DescriptionI gave a talk at the 2018 20s30s Network Workshop, 'Publics'. My abstract was as follows:
Formed in the aftermath of the Great War, the Arts League of Service (ALS) was inspired by the belief that the ‘benefits to mankind of education, culture and art were to be shared by all’. Its Art and Drama committees sought to broaden public interest in and access to the arts via exhibitions, lectures, conferences with trade unions, sales of cheap reproductions and a group of travelling players who performed in village halls across Britain. It described itself as a ‘propagandist agency’, seeking to promote the arts among audiences of different classes, manufacturers, public bodies and legislators.

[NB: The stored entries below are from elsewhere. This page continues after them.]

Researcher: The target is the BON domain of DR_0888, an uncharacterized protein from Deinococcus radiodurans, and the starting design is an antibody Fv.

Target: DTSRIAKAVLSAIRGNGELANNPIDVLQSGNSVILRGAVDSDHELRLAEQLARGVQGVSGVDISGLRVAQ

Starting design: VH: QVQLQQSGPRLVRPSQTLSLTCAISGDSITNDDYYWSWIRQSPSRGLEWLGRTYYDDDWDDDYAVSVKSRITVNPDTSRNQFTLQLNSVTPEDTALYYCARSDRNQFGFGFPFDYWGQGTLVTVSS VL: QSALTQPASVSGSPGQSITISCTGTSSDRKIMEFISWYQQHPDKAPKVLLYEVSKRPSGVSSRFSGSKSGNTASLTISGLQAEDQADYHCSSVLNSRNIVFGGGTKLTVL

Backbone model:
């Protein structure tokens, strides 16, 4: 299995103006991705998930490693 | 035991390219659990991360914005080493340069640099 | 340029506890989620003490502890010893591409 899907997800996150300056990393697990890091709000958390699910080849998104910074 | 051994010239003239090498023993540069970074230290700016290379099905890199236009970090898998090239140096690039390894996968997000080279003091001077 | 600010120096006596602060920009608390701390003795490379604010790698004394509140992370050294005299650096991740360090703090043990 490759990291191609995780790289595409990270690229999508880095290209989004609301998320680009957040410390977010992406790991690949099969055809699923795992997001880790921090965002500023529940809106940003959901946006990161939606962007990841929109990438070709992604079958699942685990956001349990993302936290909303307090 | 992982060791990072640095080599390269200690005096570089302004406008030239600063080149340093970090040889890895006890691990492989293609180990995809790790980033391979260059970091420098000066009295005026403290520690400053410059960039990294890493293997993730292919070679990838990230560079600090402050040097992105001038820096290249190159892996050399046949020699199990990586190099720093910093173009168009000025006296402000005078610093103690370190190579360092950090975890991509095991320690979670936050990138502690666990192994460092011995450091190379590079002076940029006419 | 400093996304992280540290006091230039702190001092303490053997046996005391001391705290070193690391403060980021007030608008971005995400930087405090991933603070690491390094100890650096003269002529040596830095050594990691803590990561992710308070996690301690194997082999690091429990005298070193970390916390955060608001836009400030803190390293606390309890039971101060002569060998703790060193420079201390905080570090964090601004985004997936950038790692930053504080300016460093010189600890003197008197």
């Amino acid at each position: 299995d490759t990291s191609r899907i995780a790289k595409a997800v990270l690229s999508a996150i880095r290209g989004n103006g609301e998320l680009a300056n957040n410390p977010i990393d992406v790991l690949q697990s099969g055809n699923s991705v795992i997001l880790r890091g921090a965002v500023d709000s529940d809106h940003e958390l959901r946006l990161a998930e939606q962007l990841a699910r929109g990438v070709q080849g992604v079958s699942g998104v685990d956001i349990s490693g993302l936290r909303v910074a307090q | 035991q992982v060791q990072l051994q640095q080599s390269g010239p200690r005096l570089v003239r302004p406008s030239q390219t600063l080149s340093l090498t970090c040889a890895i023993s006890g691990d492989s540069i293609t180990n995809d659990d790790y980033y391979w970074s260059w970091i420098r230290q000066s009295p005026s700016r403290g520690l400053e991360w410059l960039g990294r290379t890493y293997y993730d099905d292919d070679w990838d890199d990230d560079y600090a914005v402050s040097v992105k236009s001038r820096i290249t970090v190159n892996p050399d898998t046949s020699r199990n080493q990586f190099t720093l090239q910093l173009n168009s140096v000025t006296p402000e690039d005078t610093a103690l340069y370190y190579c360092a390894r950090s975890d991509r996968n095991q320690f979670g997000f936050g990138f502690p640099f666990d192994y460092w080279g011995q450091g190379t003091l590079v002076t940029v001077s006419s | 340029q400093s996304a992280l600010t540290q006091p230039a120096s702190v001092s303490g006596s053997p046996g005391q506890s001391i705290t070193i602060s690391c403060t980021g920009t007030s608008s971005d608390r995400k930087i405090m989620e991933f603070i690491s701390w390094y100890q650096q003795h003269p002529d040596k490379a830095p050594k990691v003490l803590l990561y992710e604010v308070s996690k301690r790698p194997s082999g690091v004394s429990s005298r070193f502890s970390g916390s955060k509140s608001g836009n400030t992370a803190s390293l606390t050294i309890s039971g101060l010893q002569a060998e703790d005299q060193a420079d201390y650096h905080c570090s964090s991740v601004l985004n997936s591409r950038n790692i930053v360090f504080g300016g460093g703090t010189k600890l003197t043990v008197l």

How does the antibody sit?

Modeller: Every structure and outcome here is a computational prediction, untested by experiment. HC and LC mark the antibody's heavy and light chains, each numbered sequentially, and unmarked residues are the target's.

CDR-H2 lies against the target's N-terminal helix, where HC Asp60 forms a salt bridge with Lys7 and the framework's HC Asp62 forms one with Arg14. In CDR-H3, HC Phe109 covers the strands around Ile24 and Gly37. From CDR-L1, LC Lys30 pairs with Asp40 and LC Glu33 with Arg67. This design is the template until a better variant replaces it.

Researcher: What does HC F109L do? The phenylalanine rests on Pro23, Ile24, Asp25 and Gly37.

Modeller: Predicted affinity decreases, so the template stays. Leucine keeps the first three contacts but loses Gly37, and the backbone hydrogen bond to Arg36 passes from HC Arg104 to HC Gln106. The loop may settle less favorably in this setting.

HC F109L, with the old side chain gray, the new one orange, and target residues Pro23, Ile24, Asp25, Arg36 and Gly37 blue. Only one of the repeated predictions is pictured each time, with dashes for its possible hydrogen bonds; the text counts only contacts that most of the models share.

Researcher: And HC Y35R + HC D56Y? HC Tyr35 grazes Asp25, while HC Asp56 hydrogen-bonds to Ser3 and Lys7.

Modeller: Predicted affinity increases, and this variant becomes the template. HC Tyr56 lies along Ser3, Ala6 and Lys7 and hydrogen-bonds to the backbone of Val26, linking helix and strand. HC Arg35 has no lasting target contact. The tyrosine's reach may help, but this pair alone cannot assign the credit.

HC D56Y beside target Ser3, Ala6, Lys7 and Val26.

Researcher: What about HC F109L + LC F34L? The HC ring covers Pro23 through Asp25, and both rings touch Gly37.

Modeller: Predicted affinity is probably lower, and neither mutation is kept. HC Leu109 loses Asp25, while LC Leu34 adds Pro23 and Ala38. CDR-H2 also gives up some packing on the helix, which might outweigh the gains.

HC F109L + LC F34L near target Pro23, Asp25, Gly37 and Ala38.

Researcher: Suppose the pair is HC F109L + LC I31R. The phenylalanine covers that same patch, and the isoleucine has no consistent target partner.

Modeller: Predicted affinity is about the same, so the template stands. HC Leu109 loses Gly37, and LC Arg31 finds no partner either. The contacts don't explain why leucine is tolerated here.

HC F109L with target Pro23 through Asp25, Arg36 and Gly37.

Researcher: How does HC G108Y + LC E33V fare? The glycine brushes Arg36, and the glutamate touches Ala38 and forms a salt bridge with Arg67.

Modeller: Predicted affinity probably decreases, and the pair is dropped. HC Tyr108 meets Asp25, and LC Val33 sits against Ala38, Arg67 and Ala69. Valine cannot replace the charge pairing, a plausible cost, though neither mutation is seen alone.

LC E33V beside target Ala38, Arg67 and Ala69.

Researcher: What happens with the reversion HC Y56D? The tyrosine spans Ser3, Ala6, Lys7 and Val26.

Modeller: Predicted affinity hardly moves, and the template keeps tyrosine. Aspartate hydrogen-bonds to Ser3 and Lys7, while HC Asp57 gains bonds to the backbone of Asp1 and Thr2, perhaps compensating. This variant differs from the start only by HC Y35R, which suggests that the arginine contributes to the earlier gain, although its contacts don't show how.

This paper will give a brief introduction to the pioneering – and all but forgotten – work of the ALS, aiming to place it in a broader context of efforts to improve public taste in interwar Britain. It will consider the ALS alongside other organisations and institutions aiming to educate, inform and (sometimes) entertain the public, such as the BBC, London Underground, General Post Office, British Council, Royal Society of Arts and Artists International Association. In doing so, I will ask what such groups meant by the singular term ‘the public’, questioning whether organisers and policy-makers saw themselves as part of this mass or not. In other words, it will investigate the extent to which such groups participated in cultural paternalism, seeking to impose a top-down vision of what art and culture should look like onto an unsuspecting public.